“大丫和小娟說潭裡的荷花開了,娘喜歡荷!花,也喜歡蓮蓬,潭邊就長著好多,伸手就能夠到,我想給娘摘點漂亮的荷花回來。”
她口中的小娟是傅家出嫁的姑娘傅月夏的大女兒,傅大岩舍不得閨女嫁的太遠,給她在村子裡找了一戶人家,兩家離得近,傅月夏時常帶著兒女回娘家玩耍。

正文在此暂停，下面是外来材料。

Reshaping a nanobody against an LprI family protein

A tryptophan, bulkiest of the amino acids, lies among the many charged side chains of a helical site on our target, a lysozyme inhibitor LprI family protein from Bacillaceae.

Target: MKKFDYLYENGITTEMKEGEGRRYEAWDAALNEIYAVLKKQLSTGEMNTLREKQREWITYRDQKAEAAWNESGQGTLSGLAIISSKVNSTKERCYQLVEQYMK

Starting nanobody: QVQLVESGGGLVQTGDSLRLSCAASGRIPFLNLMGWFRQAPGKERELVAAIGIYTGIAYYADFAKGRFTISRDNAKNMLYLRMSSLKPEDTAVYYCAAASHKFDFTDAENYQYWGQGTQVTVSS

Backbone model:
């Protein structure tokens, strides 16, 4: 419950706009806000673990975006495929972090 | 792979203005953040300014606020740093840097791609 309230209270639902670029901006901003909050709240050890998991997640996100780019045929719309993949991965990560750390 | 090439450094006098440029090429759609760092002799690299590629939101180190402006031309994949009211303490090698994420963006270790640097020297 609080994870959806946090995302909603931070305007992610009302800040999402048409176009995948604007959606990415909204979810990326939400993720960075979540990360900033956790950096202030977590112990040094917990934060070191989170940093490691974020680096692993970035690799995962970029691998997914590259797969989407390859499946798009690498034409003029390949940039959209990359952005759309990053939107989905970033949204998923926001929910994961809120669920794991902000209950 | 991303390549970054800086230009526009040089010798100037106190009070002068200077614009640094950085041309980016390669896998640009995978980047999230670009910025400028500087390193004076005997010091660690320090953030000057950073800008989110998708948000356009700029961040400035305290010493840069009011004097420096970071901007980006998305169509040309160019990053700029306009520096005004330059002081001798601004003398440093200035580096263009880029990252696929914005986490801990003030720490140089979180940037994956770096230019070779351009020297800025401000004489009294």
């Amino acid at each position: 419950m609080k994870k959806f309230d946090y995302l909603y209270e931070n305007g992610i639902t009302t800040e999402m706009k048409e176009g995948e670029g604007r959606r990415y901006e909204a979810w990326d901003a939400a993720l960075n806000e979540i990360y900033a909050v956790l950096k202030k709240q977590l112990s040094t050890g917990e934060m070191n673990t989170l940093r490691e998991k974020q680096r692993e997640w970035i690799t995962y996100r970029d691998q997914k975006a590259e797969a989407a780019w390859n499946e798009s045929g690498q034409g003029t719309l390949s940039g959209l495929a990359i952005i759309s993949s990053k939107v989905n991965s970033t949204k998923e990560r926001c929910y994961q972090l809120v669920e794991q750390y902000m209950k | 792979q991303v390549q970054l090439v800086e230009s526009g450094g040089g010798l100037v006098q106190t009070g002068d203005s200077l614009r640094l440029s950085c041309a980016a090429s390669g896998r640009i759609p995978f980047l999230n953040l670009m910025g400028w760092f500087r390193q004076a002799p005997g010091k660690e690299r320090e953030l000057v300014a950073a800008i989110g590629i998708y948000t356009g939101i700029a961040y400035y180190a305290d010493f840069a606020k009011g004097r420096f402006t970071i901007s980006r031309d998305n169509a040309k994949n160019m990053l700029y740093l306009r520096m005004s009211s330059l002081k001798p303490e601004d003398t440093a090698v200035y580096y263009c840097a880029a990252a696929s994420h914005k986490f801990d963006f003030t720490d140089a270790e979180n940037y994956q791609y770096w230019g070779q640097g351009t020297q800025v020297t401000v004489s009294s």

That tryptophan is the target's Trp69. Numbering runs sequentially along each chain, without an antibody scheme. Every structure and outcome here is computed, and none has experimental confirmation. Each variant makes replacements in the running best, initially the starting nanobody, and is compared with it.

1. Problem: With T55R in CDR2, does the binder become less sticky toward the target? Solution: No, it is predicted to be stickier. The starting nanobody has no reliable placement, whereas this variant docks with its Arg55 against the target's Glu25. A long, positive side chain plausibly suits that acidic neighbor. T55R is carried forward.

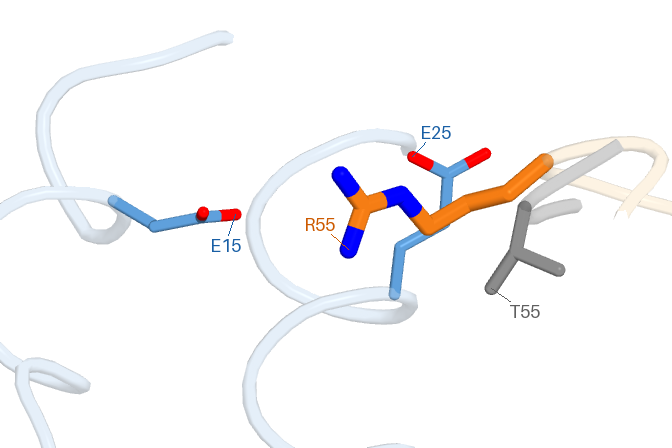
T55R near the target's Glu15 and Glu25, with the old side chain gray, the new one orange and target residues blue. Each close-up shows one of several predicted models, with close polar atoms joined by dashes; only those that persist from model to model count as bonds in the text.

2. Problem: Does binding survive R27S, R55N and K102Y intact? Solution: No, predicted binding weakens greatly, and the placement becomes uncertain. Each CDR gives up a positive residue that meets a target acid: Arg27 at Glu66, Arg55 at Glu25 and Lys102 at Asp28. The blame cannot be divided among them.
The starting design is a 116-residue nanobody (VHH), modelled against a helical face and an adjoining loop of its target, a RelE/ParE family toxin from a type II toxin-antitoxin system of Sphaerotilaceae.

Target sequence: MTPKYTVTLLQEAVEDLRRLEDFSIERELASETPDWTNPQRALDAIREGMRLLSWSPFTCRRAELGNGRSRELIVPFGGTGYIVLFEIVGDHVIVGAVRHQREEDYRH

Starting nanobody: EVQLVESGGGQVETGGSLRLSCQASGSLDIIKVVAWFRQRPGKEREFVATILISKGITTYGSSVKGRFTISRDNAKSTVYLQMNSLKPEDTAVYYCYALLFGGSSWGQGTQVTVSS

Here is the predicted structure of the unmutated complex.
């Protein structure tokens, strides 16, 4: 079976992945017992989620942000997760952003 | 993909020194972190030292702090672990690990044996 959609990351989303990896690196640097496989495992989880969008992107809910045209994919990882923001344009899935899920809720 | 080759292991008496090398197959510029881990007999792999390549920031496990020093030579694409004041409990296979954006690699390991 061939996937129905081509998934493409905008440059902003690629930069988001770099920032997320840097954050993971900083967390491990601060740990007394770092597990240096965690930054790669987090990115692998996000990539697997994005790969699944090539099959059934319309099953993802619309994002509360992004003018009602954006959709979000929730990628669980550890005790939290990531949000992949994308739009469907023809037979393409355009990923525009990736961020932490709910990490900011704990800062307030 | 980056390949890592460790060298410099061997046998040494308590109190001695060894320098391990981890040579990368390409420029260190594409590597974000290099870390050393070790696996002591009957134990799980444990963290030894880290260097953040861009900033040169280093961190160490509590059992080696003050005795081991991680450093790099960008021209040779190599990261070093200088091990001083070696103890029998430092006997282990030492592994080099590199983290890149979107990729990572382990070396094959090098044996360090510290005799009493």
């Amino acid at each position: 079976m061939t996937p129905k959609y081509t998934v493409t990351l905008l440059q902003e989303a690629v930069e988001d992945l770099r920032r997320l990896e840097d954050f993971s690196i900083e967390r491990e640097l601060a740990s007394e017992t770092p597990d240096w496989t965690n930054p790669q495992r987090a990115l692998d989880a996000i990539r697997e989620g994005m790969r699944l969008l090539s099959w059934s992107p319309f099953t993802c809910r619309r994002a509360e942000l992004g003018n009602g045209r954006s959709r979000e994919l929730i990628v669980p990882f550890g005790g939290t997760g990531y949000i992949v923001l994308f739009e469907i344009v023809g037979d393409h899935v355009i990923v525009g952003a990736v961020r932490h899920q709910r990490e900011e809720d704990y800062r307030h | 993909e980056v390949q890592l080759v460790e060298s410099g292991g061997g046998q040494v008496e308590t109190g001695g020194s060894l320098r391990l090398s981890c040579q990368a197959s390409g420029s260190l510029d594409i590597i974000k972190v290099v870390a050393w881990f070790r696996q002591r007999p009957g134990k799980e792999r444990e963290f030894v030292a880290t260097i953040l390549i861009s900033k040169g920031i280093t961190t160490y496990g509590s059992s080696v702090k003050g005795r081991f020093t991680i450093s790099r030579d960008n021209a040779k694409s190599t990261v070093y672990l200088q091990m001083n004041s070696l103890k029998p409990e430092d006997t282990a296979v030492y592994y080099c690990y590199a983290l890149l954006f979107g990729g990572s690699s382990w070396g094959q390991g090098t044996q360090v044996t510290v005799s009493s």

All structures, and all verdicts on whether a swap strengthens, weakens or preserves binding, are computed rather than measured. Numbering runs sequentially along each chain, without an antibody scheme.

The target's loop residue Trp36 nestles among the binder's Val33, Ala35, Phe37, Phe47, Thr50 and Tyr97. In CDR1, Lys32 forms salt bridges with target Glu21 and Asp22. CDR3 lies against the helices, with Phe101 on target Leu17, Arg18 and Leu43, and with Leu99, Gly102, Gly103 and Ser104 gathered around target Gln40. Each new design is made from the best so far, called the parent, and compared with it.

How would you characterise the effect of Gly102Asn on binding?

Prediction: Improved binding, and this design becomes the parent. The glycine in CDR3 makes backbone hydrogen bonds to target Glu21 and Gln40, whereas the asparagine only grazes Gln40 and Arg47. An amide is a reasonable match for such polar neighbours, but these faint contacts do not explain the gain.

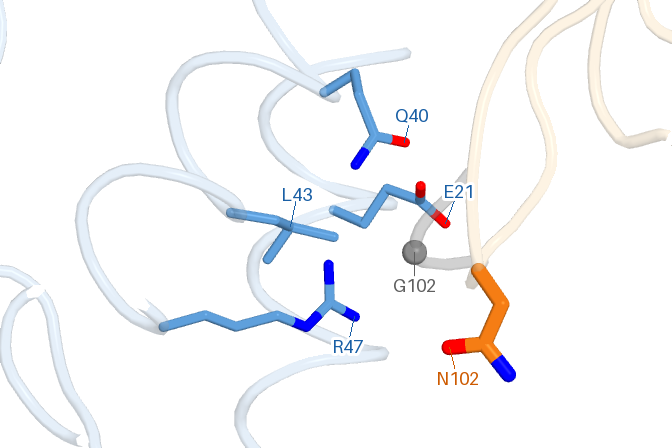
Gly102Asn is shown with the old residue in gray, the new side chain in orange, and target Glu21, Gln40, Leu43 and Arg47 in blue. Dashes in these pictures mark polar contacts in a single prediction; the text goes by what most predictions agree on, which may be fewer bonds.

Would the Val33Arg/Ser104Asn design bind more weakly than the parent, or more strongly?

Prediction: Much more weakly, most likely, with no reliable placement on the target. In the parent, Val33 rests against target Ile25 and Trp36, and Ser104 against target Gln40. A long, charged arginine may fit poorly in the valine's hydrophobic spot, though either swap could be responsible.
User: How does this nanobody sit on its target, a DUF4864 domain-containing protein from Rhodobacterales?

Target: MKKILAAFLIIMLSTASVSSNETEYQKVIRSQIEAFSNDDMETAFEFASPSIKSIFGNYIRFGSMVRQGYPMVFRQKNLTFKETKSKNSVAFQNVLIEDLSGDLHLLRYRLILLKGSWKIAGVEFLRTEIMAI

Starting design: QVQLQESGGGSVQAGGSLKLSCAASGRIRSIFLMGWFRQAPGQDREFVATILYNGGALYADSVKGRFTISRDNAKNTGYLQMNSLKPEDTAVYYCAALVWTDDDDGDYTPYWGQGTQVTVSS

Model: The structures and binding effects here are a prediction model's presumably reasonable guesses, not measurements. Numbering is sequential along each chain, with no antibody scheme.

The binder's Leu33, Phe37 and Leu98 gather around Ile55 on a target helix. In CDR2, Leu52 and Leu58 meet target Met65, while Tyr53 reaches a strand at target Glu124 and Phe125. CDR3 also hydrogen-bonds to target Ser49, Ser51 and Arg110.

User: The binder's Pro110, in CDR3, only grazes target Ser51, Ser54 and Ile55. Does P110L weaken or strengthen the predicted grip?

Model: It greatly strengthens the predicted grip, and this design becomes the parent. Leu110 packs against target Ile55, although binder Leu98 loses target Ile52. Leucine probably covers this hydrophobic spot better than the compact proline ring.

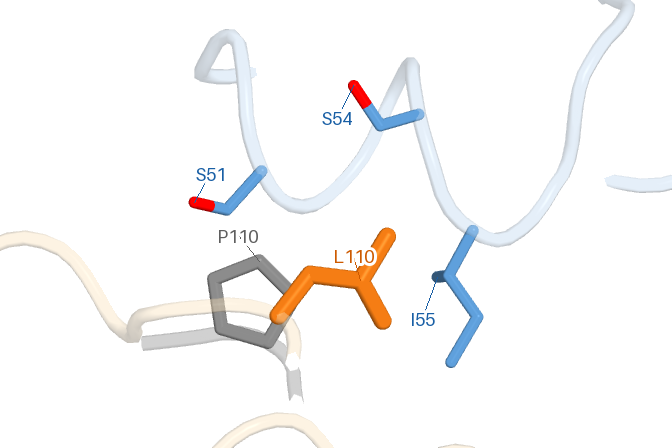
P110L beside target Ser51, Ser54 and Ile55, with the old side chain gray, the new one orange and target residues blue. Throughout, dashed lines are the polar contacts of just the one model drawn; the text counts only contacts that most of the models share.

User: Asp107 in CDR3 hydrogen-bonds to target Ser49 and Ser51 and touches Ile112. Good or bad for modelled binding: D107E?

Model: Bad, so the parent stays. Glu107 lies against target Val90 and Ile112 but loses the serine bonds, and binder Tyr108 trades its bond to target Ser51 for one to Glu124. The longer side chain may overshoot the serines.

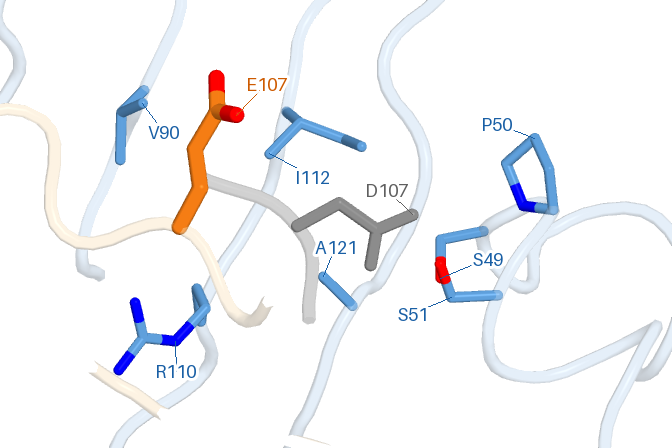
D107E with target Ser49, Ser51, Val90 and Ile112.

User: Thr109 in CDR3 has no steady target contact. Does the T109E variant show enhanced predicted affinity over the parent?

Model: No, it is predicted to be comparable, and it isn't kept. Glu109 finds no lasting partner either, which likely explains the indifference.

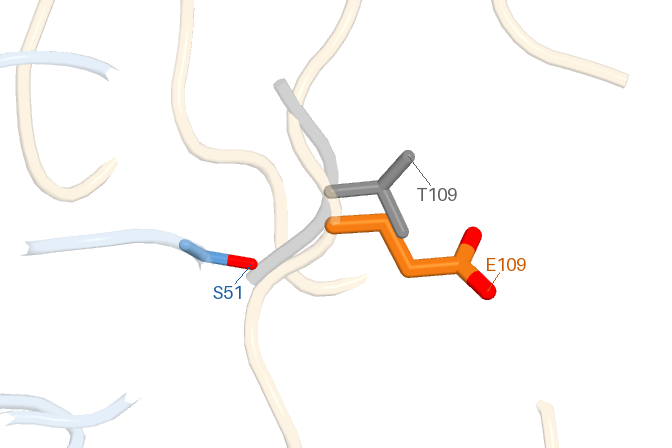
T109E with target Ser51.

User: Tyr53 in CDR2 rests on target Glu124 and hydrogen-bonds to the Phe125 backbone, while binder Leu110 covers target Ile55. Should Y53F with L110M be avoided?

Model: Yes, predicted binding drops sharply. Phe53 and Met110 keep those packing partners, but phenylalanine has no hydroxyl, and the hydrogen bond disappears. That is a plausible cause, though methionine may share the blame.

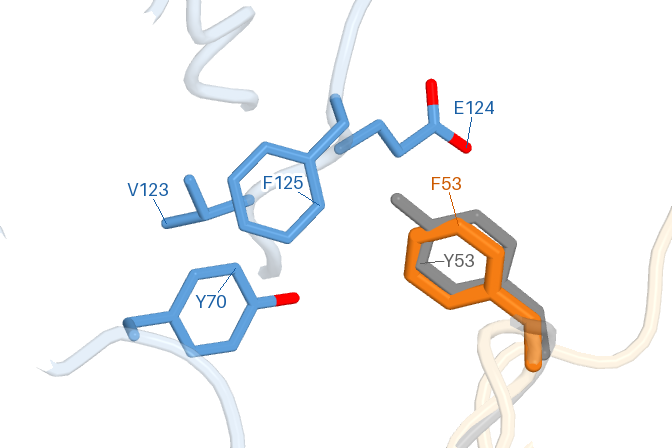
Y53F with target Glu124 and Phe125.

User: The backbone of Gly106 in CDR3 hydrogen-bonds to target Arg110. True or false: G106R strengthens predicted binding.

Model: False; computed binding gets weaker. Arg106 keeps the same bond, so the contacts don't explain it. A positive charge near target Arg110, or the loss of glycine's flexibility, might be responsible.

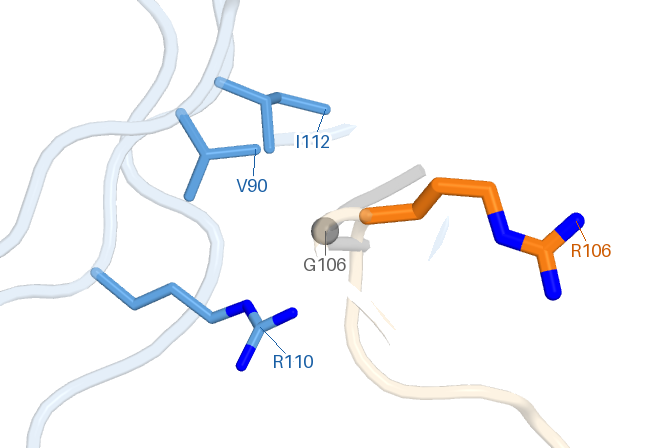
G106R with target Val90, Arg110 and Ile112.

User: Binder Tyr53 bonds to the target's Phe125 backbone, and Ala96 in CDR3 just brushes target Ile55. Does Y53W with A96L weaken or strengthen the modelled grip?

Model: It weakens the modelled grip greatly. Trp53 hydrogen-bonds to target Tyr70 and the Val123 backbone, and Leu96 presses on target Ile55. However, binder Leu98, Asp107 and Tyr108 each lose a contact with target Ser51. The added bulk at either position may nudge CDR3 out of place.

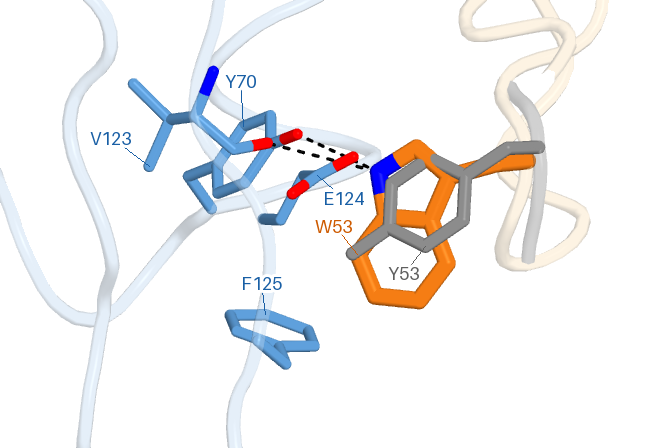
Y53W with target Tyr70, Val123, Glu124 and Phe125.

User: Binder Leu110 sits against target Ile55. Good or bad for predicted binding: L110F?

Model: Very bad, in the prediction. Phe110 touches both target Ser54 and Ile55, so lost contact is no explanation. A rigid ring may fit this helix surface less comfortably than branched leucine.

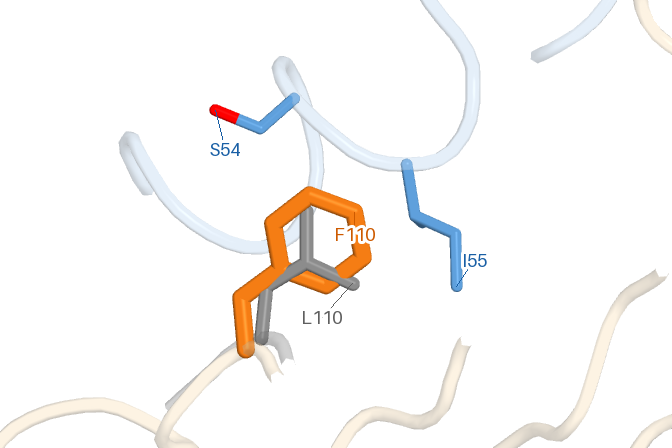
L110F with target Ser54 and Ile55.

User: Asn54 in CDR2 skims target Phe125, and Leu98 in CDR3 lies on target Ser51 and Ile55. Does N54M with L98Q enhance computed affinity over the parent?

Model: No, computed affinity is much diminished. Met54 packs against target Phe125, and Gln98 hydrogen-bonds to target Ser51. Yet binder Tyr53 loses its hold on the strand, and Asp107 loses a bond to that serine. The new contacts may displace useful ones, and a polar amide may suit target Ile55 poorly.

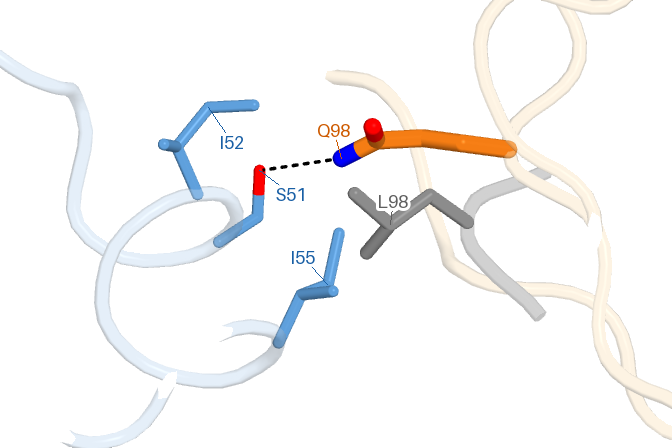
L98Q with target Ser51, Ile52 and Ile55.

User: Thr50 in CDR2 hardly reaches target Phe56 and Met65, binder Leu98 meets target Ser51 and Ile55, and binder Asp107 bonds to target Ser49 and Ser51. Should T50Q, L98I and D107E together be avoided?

傅月夏有兩個孩子,大閨女杜鵑今年五歲,和寶寶同齡,小兒子杜明柏,今年才三歲,傅月夏最疼這個兒子,當初還特地花錢請了秀才幫忙取名,至於閨女,傅月夏並不怎麼重視,杜鵑出生的時候剛剛漫山遍野的杜鵑花開了,傅月夏隨口就給女兒定下了這個名字。
那一群孩子並沒有直接推原身,他們隻是不斷慫恿她去摘離她比較遠的那一朵荷花,不斷地誇那一朵花最漂亮,葛石燕要是看到了那一朵荷花,一定會非常開心。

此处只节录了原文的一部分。